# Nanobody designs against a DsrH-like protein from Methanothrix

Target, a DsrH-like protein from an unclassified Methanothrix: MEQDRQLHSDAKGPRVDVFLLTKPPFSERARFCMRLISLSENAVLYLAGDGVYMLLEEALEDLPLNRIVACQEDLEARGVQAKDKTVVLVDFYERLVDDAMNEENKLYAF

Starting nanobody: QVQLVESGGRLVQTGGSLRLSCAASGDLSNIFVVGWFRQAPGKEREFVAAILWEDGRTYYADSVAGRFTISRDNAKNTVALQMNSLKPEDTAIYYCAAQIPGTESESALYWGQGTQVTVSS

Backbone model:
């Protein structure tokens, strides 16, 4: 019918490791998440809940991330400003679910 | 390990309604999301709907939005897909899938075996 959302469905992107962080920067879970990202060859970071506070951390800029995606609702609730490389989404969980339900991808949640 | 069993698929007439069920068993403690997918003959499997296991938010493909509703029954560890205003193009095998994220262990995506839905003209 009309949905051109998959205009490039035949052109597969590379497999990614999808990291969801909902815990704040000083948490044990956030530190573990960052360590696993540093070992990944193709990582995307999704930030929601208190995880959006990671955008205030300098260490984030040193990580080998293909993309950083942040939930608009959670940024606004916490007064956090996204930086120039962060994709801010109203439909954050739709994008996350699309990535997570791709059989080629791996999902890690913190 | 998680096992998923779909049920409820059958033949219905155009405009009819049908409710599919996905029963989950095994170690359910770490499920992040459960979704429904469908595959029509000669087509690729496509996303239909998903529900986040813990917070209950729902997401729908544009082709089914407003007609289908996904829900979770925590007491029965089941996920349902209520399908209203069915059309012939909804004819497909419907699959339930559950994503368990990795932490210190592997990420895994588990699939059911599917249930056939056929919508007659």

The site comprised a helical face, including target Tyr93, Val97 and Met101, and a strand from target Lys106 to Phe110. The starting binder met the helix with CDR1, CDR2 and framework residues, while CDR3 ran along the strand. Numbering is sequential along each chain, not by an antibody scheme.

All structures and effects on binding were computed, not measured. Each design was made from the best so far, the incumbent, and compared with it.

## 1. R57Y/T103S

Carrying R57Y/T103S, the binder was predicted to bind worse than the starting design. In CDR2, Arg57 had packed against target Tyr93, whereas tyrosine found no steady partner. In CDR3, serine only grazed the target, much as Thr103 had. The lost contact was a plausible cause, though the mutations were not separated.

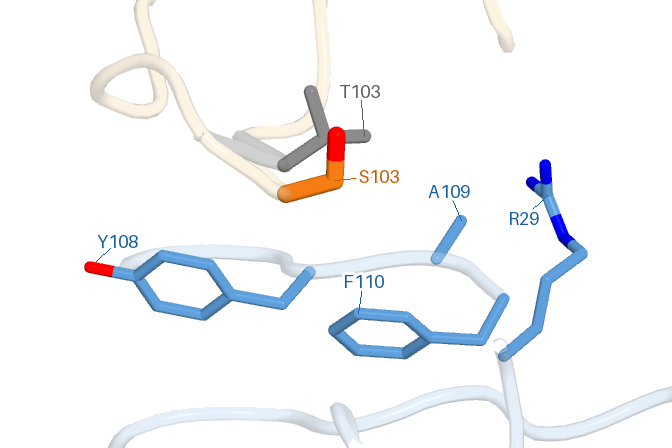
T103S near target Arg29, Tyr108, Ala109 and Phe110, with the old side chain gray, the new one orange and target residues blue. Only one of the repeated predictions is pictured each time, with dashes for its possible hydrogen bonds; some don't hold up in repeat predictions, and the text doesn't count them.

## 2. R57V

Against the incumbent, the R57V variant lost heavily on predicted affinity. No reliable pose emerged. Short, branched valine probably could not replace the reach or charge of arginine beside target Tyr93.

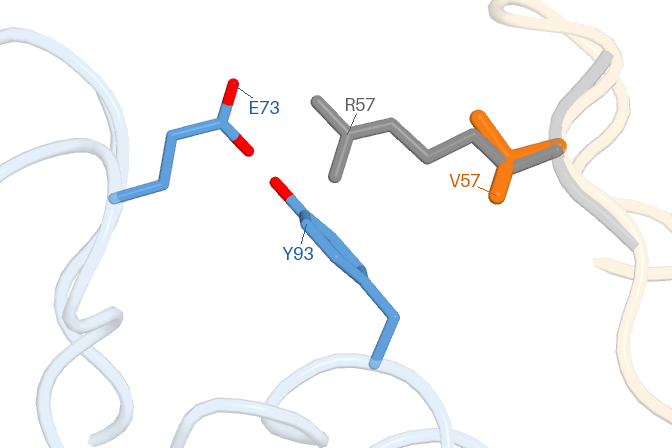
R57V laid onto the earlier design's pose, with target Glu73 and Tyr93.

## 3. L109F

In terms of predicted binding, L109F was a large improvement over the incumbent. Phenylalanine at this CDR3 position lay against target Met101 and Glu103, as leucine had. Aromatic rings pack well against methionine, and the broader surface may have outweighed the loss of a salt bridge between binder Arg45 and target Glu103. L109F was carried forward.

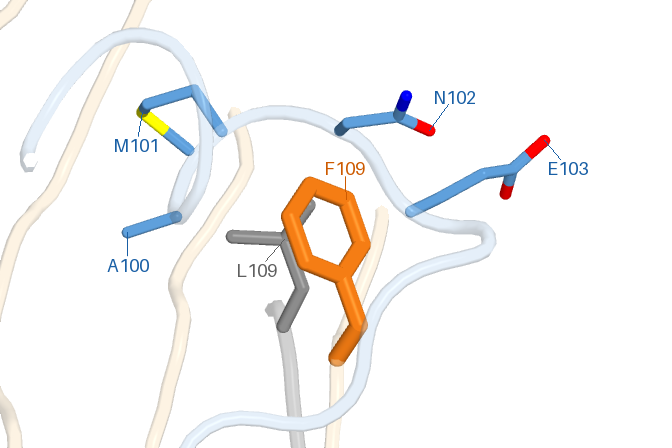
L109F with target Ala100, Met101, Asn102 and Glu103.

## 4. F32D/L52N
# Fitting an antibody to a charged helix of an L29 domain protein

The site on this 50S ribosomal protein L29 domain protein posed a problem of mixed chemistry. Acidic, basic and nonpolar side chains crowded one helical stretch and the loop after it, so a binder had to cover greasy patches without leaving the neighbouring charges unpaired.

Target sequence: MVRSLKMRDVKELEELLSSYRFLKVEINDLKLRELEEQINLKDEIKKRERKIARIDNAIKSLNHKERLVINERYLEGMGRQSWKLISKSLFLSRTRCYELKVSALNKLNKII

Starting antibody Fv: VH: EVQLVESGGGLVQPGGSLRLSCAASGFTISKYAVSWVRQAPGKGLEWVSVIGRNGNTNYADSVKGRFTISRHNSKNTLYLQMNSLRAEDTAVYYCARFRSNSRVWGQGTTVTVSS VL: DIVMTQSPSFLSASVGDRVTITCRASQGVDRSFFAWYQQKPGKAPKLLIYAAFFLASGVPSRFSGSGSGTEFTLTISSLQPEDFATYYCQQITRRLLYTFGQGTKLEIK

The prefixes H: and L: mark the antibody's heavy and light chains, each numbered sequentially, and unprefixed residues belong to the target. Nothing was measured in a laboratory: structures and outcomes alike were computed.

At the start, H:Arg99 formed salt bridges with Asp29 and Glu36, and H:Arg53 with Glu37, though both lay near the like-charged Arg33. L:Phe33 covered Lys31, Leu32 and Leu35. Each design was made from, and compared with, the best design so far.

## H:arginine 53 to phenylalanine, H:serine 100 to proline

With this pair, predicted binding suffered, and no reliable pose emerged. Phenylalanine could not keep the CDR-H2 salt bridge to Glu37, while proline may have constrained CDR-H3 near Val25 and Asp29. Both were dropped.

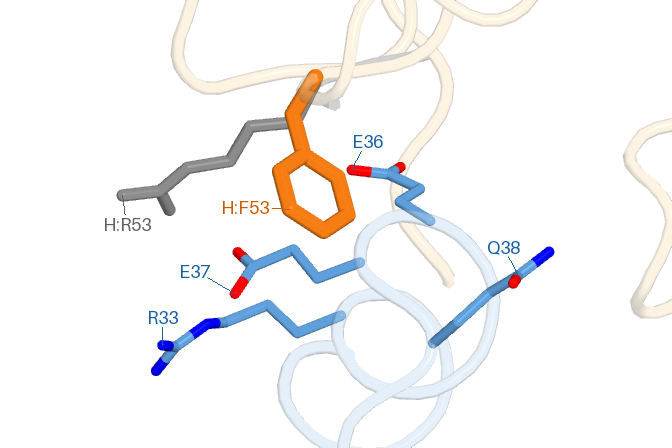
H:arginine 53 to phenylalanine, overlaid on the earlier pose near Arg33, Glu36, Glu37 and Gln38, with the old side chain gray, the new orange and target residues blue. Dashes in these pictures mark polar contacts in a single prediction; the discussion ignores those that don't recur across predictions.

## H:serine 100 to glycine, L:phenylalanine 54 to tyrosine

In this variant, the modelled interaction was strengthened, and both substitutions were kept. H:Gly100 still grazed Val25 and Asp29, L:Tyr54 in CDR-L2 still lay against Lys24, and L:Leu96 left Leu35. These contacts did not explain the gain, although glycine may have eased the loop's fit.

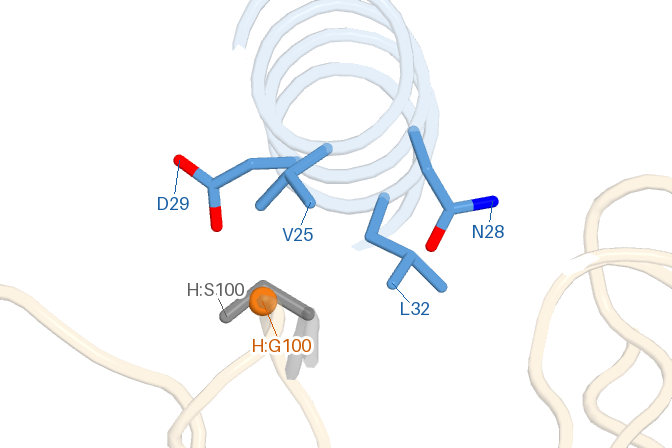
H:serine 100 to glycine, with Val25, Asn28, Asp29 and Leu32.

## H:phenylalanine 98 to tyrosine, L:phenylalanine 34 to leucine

▸ **EXERCISE DETAILS**
Restate the records above word for word, without the pictures.

▸ **ANSWER TO THIS PROBLEM**
# Nanobody designs against a DsrH-like protein from Methanothrix

Target, a DsrH-like protein from an unclassified Methanothrix: MEQDRQLHSDAKGPRVDVFLLTKPPFSERARFCMRLISLSENAVLYLAGDGVYMLLEEALEDLPLNRIVACQEDLEARGVQAKDKTVVLVDFYERLVDDAMNEENKLYAF

Starting nanobody: QVQLVESGGRLVQTGGSLRLSCAASGDLSNIFVVGWFRQAPGKEREFVAAILWEDGRTYYADSVAGRFTISRDNAKNTVALQMNSLKPEDTAIYYCAAQIPGTESESALYWGQGTQVTVSS

Backbone model:
């Protein structure tokens, strides 16, 4: 019918490791998440809940991330400003679910 | 390990309604999301709907939005897909899938075996 959302469905992107962080920067879970990202060859970071506070951390800029995606609702609730490389989404969980339900991808949640 | 069993698929007439069920068993403690997918003959499997296991938010493909509703029954560890205003193009095998994220262990995506839905003209 009309949905051109998959205009490039035949052109597969590379497999990614999808990291969801909902815990704040000083948490044990956030530190573990960052360590696993540093070992990944193709990582995307999704930030929601208190995880959006990671955008205030300098260490984030040193990580080998293909993309950083942040939930608009959670940024606004916490007064956090996204930086120039962060994709801010109203439909954050739709994008996350699309990535997570791709059989080629791996999902890690913190 | 998680096992998923779909049920409820059958033949219905155009405009009819049908409710599919996905029963989950095994170690359910770490499920992040459960979704429904469908595959029509000669087509690729496509996303239909998903529900986040813990917070209950729902997401729908544009082709089914407003007609289908996904829900979770925590007491029965089941996920349902209520399908209203069915059309012939909804004819497909419907699959339930559950994503368990990795932490210190592997990420895994588990699939059911599917249930056939056929919508007659």

The site comprised a helical face, including target Tyr93, Val97 and Met101, and a strand from target Lys106 to Phe110. The starting binder met the helix with CDR1, CDR2 and framework residues, while CDR3 ran along the strand. Numbering is sequential along each chain, not by an antibody scheme.

All structures and effects on binding were computed, not measured. Each design was made from the best so far, the incumbent, and compared with it.

## 1. R57Y/T103S

Carrying R57Y/T103S, the binder was predicted to bind worse than the starting design. In CDR2, Arg57 had packed against target Tyr93, whereas tyrosine found no steady partner. In CDR3, serine only grazed the target, much as Thr103 had. The lost contact was a plausible cause, though the mutations were not separated.

T103S near target Arg29, Tyr108, Ala109 and Phe110, with the old side chain gray, the new one orange and target residues blue. Only one of the repeated predictions is pictured each time, with dashes for its possible hydrogen bonds; some don't hold up in repeat predictions, and the text doesn't count them.

## 2. R57V

Against the incumbent, the R57V variant lost heavily on predicted affinity. No reliable pose emerged. Short, branched valine probably could not replace the reach or charge of arginine beside target Tyr93.

R57V laid onto the earlier design's pose, with target Glu73 and Tyr93.

## 3. L109F

In terms of predicted binding, L109F was a large improvement over the incumbent. Phenylalanine at this CDR3 position lay against target Met101 and Glu103, as leucine had. Aromatic rings pack well against methionine, and the broader surface may have outweighed the loss of a salt bridge between binder Arg45 and target Glu103. L109F was carried forward.

L109F with target Ala100, Met101, Asn102 and Glu103.

## 4. F32D/L52N
# Fitting an antibody to a charged helix of an L29 domain protein

The site on this 50S ribosomal protein L29 domain protein posed a problem of mixed chemistry. Acidic, basic and nonpolar side chains crowded one helical stretch and the loop after it, so a binder had to cover greasy patches without leaving the neighbouring charges unpaired.

Target sequence: MVRSLKMRDVKELEELLSSYRFLKVEINDLKLRELEEQINLKDEIKKRERKIARIDNAIKSLNHKERLVINERYLEGMGRQSWKLISKSLFLSRTRCYELKVSALNKLNKII

Starting antibody Fv: VH: EVQLVESGGGLVQPGGSLRLSCAASGFTISKYAVSWVRQAPGKGLEWVSVIGRNGNTNYADSVKGRFTISRHNSKNTLYLQMNSLRAEDTAVYYCARFRSNSRVWGQGTTVTVSS VL: DIVMTQSPSFLSASVGDRVTITCRASQGVDRSFFAWYQQKPGKAPKLLIYAAFFLASGVPSRFSGSGSGTEFTLTISSLQPEDFATYYCQQITRRLLYTFGQGTKLEIK

The prefixes H: and L: mark the antibody's heavy and light chains, each numbered sequentially, and unprefixed residues belong to the target. Nothing was measured in a laboratory: structures and outcomes alike were computed.

At the start, H:Arg99 formed salt bridges with Asp29 and Glu36, and H:Arg53 with Glu37, though both lay near the like-charged Arg33. L:Phe33 covered Lys31, Leu32 and Leu35. Each design was made from, and compared with, the best design so far.

## H:arginine 53 to phenylalanine, H:serine 100 to proline

With this pair, predicted binding suffered, and no reliable pose emerged. Phenylalanine could not keep the CDR-H2 salt bridge to Glu37, while proline may have constrained CDR-H3 near Val25 and Asp29. Both were dropped.

H:arginine 53 to phenylalanine, overlaid on the earlier pose near Arg33, Glu36, Glu37 and Gln38, with the old side chain gray, the new orange and target residues blue. Dashes in these pictures mark polar contacts in a single prediction; the discussion ignores those that don't recur across predictions.

## H:serine 100 to glycine, L:phenylalanine 54 to tyrosine

In this variant, the modelled interaction was strengthened, and both substitutions were kept. H:Gly100 still grazed Val25 and Asp29, L:Tyr54 in CDR-L2 still lay against Lys24, and L:Leu96 left Leu35. These contacts did not explain the gain, although glycine may have eased the loop's fit.

H:serine 100 to glycine, with Val25, Asn28, Asp29 and Leu32.

## H:phenylalanine 98 to tyrosine, L:phenylalanine 34 to leucine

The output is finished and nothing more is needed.